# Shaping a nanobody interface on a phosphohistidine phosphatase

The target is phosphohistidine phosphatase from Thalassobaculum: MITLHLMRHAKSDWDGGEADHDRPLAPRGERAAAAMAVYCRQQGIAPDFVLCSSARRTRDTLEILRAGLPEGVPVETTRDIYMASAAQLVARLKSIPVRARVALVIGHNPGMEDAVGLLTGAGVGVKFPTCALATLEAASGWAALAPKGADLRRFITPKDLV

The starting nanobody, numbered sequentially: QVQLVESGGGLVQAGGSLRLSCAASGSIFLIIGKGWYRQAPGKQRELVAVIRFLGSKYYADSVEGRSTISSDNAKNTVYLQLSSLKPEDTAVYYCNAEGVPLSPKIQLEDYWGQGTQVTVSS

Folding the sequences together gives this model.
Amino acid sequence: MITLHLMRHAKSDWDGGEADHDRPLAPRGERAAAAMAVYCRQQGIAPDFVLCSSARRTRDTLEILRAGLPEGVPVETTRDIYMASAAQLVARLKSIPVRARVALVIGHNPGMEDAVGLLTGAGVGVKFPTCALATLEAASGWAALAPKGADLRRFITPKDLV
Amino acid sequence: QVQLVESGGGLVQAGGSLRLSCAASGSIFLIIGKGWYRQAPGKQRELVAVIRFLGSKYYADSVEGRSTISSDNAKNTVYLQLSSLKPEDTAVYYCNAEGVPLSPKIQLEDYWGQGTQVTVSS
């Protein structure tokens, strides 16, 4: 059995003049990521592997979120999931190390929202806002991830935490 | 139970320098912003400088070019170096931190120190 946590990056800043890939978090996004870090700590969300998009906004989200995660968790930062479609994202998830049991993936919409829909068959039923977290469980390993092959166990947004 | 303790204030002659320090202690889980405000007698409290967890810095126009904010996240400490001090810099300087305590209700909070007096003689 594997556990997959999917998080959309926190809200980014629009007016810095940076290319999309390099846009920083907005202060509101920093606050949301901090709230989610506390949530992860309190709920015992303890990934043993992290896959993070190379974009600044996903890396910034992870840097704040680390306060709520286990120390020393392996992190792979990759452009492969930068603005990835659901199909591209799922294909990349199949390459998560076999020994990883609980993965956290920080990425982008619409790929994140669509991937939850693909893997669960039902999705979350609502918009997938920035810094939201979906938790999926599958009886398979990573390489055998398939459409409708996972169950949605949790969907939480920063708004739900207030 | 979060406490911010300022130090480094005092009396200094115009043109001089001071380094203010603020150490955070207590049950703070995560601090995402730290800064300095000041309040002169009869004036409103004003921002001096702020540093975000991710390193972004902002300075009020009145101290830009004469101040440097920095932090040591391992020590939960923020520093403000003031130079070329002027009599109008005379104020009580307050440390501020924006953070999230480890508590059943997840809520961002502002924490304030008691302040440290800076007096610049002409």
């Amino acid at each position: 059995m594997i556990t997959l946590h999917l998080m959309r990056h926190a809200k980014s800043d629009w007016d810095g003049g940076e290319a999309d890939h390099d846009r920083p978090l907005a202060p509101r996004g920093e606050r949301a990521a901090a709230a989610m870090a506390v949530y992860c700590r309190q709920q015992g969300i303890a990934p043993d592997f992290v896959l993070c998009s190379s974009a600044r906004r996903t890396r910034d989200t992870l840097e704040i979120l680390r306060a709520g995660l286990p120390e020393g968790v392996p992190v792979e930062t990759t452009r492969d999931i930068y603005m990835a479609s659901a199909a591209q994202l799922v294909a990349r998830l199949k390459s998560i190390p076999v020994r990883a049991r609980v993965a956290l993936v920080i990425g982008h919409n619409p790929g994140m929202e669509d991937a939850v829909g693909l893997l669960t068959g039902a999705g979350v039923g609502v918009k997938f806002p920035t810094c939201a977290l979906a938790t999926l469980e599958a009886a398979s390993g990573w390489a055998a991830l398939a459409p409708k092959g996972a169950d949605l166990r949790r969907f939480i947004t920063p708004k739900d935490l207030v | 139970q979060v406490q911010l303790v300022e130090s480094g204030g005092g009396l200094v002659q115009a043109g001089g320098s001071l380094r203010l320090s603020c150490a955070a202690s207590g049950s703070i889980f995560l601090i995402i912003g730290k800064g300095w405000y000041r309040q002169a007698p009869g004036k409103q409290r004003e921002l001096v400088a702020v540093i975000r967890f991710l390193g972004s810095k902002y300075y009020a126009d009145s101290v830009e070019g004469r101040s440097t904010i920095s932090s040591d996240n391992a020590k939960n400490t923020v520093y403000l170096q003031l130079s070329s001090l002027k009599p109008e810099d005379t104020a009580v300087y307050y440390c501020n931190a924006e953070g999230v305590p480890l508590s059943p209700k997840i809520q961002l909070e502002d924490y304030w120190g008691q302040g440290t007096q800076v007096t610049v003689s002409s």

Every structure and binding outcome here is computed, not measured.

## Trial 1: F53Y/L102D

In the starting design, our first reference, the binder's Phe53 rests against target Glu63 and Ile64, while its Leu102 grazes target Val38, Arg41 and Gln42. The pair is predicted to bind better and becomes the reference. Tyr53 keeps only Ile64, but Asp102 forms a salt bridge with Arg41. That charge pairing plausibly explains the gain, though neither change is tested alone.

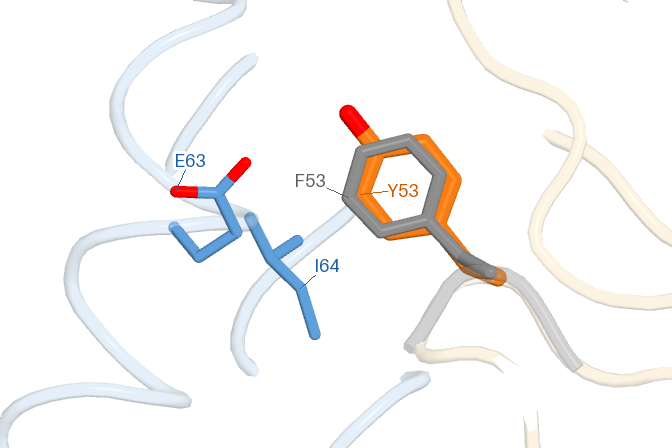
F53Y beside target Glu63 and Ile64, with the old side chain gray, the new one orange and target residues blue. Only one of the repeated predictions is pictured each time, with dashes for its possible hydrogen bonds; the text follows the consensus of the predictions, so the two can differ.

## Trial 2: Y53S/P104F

+++

Task to complete -> Out of the material above, select every line that holds the string "Trial".

Answer ->
## Trial 1: F53Y/L102D
## Trial 2: Y53S/P104F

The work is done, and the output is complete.